Ammirando le maestose cascate di Jericoa, sacre al suo popolo, il leader indigeno Giliarde Juruna ritiene che Belo Monte sia l’opposto della sua visione del progresso. “Per noi progresso significa proteggere la foresta, gli animali, i fiumi, così come sono stati creati da Dio. La visione del progresso dei bianchi è totalmente diversa”, afferma.

Il progetto di Belo Monte è stato sviluppato negli anni ’70, durante la dittatura militare (1964-1985), ma il via libera ai lavori è stato dato sotto la presidenza di Luiz Inacio Lula da Silva (2003-2010). Si prevede che la sua sarà una figura chiave, dopo aver promesso una politica ambientale diametralmente opposta a quella del presidente uscente di estrema destra Jair Bolsonaro, che ha visto aumentare notevolmente la deforestazione in Amazzonia durante il suo mandato. Belo Monte, presentato dalle autorità come fonte di energia pulita e motore di sviluppo economico, non è stato all’altezza delle aspettative.

Secondo la società che gestisce l’impianto, Norte Energia, la produzione media di elettricità quest’anno è stata di 4.212 megawatt, la metà della sua capacità. Uno studio recente ha dimostrato che le emissioni di gas serra nella regione sono triplicate da quando è stata installata la diga, compreso il metano rilasciato dagli alberi in decomposizione.

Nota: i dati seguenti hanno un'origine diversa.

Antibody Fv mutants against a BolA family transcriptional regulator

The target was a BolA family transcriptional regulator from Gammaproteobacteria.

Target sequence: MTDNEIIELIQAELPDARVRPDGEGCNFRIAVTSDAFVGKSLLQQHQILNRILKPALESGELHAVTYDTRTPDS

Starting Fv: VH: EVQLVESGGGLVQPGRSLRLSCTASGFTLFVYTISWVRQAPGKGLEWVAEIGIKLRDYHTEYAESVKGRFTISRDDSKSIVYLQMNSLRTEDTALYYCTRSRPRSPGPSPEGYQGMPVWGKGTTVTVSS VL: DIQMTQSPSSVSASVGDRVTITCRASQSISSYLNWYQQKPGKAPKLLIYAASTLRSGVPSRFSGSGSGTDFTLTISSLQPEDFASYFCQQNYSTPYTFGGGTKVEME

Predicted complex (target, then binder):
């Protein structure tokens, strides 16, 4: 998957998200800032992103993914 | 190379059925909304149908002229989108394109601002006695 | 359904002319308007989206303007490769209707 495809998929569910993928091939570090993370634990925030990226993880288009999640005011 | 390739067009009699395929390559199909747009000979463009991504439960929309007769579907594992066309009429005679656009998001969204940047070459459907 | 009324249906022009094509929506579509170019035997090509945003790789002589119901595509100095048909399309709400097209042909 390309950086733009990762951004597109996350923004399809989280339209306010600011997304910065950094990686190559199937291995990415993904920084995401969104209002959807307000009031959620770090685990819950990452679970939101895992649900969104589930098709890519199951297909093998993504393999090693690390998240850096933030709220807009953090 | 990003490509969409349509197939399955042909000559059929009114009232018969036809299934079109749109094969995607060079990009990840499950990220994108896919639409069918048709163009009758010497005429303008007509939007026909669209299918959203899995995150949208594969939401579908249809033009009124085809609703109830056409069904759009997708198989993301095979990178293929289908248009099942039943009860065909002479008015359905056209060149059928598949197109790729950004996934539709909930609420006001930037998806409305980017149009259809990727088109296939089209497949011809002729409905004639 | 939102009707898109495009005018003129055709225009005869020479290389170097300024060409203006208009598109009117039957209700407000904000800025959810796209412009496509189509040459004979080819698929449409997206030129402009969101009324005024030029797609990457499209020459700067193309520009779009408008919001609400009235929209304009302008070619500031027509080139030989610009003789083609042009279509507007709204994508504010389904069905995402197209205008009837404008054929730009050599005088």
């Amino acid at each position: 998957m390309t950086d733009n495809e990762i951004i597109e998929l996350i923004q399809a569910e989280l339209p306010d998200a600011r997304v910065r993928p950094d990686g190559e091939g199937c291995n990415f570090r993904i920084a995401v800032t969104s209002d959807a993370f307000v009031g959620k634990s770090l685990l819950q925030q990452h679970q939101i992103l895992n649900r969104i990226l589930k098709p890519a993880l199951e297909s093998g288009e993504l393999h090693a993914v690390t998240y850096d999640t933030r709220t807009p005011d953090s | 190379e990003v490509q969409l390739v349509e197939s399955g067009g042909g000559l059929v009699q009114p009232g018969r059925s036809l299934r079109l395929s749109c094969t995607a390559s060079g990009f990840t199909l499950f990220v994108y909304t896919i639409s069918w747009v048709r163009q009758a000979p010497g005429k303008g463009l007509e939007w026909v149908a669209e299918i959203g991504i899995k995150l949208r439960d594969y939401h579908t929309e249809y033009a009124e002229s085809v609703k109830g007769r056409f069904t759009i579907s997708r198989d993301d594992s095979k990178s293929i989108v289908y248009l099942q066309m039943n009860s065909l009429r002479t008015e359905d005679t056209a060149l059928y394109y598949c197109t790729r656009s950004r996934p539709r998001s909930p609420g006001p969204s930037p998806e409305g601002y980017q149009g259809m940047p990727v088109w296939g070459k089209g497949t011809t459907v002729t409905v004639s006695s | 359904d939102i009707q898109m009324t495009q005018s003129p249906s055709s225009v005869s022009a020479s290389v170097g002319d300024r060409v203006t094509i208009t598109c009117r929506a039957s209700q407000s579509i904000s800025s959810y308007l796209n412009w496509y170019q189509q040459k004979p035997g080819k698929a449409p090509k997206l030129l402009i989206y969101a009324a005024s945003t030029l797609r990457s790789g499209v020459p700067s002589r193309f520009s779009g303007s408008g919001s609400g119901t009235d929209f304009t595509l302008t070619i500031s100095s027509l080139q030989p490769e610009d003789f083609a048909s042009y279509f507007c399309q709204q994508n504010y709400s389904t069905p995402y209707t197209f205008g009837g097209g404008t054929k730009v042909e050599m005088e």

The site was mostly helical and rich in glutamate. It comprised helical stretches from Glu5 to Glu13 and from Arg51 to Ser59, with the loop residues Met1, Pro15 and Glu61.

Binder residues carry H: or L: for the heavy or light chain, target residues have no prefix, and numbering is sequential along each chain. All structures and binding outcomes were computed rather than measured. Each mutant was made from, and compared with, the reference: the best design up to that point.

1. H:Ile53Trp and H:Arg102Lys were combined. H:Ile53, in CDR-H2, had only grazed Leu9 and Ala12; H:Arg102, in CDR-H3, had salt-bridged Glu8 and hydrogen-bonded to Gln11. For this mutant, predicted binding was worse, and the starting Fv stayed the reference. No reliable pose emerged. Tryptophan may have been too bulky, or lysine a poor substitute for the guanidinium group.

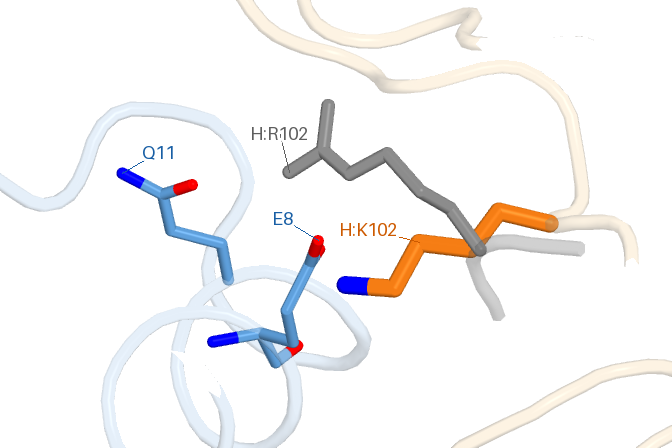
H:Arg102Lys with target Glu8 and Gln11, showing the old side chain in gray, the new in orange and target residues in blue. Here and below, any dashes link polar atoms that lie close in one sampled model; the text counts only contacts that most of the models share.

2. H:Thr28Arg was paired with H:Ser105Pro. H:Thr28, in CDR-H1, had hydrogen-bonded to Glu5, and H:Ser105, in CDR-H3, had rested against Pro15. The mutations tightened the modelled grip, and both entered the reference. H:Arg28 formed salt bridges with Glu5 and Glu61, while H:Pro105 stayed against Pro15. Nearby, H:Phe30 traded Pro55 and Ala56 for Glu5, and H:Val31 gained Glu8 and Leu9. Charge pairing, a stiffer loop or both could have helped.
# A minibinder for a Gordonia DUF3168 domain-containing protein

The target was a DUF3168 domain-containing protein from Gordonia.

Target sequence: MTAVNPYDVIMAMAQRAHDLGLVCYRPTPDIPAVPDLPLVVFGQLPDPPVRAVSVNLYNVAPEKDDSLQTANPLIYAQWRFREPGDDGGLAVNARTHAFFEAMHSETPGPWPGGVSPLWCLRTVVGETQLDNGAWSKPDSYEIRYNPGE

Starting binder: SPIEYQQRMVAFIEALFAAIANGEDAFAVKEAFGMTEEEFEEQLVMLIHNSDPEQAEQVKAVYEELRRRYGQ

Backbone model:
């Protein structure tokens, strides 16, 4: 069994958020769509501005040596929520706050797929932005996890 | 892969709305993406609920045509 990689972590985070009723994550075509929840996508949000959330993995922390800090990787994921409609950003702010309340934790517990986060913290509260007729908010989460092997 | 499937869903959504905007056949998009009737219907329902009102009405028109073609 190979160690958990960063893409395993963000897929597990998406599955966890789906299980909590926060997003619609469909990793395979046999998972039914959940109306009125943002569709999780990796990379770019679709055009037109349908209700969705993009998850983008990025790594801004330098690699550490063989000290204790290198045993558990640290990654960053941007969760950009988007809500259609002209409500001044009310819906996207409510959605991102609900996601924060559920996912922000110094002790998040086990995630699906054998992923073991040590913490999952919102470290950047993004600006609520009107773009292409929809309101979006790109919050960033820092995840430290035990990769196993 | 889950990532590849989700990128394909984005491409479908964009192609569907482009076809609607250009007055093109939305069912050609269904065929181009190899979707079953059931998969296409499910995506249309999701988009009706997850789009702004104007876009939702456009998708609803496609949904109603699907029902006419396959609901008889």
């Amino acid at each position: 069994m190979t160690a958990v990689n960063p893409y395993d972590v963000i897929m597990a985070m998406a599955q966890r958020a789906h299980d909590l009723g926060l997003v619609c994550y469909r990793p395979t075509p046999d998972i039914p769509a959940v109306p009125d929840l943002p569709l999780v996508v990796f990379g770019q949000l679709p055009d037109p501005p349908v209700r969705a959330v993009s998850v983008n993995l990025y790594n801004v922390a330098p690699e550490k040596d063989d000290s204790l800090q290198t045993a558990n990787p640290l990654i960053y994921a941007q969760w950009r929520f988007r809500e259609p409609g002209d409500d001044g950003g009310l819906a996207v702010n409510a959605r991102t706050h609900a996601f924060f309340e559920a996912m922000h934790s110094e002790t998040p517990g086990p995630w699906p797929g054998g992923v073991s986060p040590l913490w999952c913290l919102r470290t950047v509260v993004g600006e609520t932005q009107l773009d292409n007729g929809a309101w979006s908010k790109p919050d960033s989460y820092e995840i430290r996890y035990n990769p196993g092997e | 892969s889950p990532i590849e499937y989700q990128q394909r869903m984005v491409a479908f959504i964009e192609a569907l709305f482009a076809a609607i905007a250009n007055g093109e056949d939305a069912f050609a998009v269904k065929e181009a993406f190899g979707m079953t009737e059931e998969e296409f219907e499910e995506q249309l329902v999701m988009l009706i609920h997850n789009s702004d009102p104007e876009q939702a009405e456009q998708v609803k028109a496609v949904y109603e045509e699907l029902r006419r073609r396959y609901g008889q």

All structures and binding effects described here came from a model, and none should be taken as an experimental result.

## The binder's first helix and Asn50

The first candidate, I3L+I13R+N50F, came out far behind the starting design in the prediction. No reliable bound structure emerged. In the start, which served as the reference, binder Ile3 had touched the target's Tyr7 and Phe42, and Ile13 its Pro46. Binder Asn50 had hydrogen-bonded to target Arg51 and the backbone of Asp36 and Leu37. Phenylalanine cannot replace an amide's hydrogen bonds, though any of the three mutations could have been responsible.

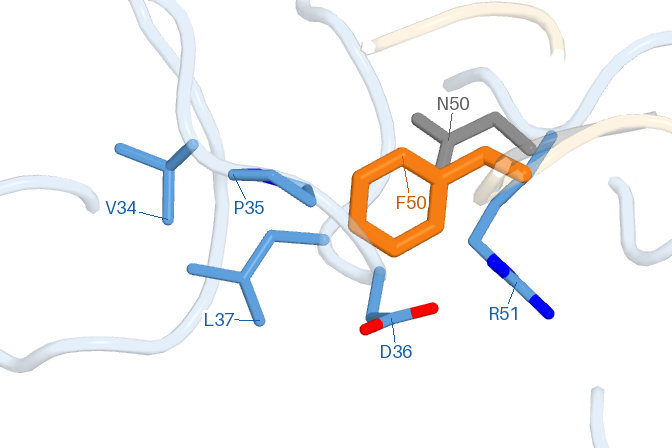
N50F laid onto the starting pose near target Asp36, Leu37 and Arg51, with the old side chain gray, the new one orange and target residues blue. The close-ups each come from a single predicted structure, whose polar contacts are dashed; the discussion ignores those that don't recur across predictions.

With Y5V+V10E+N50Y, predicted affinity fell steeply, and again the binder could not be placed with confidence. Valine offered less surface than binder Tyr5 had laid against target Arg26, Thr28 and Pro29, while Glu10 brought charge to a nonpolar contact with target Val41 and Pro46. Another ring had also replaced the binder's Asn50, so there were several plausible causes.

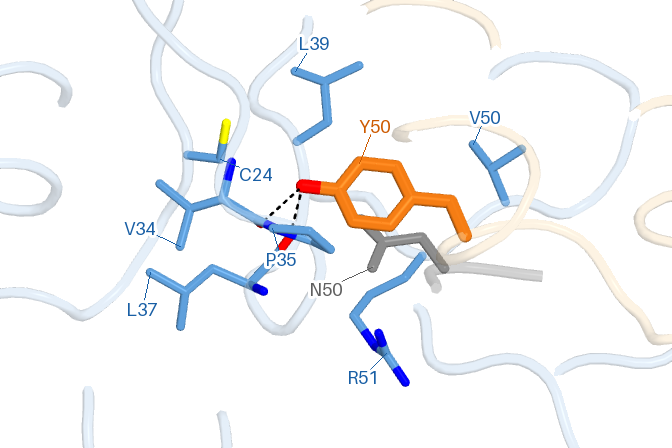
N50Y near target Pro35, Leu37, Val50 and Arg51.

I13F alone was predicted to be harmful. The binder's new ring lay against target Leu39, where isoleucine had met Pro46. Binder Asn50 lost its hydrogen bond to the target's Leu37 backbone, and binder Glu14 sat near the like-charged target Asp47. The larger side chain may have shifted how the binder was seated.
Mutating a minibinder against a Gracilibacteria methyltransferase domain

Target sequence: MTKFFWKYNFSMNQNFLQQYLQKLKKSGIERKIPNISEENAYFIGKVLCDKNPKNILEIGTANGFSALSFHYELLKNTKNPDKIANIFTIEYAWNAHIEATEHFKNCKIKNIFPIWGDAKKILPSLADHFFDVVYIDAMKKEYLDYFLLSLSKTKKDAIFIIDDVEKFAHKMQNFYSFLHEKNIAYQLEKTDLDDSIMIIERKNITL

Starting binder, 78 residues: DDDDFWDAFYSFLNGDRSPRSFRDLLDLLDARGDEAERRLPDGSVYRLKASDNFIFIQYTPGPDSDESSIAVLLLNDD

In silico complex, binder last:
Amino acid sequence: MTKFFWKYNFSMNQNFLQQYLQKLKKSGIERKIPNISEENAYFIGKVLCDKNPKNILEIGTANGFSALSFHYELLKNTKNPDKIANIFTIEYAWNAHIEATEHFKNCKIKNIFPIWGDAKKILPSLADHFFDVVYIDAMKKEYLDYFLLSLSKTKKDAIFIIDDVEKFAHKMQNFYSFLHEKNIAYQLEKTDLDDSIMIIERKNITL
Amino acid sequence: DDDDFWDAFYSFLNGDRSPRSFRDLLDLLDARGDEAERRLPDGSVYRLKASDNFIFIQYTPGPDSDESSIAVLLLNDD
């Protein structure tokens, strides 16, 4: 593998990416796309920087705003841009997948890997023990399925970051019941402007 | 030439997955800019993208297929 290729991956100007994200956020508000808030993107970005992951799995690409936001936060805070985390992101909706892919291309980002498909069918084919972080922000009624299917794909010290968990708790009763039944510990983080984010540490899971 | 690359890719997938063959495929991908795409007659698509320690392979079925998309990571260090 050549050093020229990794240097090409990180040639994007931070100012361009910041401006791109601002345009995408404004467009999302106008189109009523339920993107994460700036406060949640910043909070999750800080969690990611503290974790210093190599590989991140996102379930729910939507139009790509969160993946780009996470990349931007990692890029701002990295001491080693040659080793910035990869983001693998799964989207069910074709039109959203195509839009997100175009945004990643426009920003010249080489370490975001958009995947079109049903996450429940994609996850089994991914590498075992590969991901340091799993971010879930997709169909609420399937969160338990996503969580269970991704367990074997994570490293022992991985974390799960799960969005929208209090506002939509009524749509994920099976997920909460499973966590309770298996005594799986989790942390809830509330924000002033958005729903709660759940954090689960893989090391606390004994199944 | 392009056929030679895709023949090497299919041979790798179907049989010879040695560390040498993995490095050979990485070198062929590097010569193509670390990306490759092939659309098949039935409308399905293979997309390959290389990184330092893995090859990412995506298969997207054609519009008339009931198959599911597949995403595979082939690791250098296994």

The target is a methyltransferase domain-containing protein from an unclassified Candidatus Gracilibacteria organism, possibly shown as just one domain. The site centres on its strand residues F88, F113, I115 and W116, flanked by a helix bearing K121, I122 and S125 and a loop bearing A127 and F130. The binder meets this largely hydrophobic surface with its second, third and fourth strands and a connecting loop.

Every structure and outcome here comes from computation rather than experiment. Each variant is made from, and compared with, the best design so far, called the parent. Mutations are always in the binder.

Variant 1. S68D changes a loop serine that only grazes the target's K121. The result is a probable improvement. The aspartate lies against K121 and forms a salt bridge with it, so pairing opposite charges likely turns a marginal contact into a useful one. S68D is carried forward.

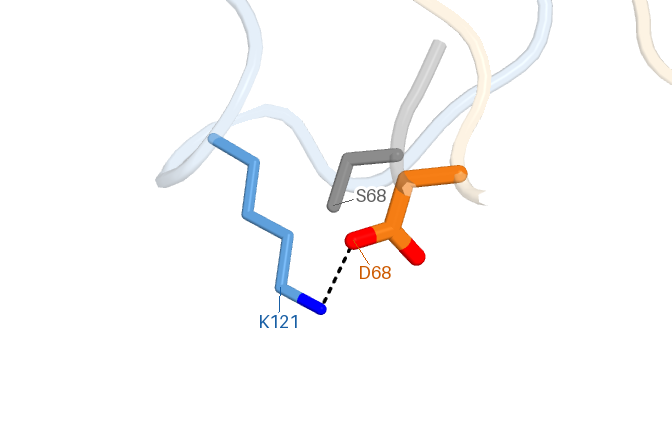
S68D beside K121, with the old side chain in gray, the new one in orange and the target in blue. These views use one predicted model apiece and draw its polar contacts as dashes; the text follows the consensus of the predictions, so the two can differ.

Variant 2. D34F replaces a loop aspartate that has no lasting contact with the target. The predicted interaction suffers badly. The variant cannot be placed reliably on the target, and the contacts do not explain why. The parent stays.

I ricercatori dell’Istituto Socio-Ambientale (ISA), una ONG, hanno collaborato con gli indigeni Juruna per sviluppare un nuovo piano di gestione delle acque per Belo Monte. Chiamato “Piracema”, dal nome del momento in cui i pesci risalgono la corrente per deporre le uova, consiste nel regolare il volume dell’acqua nella diga in base al ciclo naturale delle piene. L’agenzia pubblica per l’ambiente Ibama deciderà a breve se Norte Energia sarà costretta o meno ad attuare queste misure. L’azienda non ha voluto commentare il piano proposto dalla ONG e dalle popolazioni indigene, ma ha assicurato che sta applicando alla lettera “il piano stabilito al momento dell’ottenimento della licenza ambientale per l’impianto”.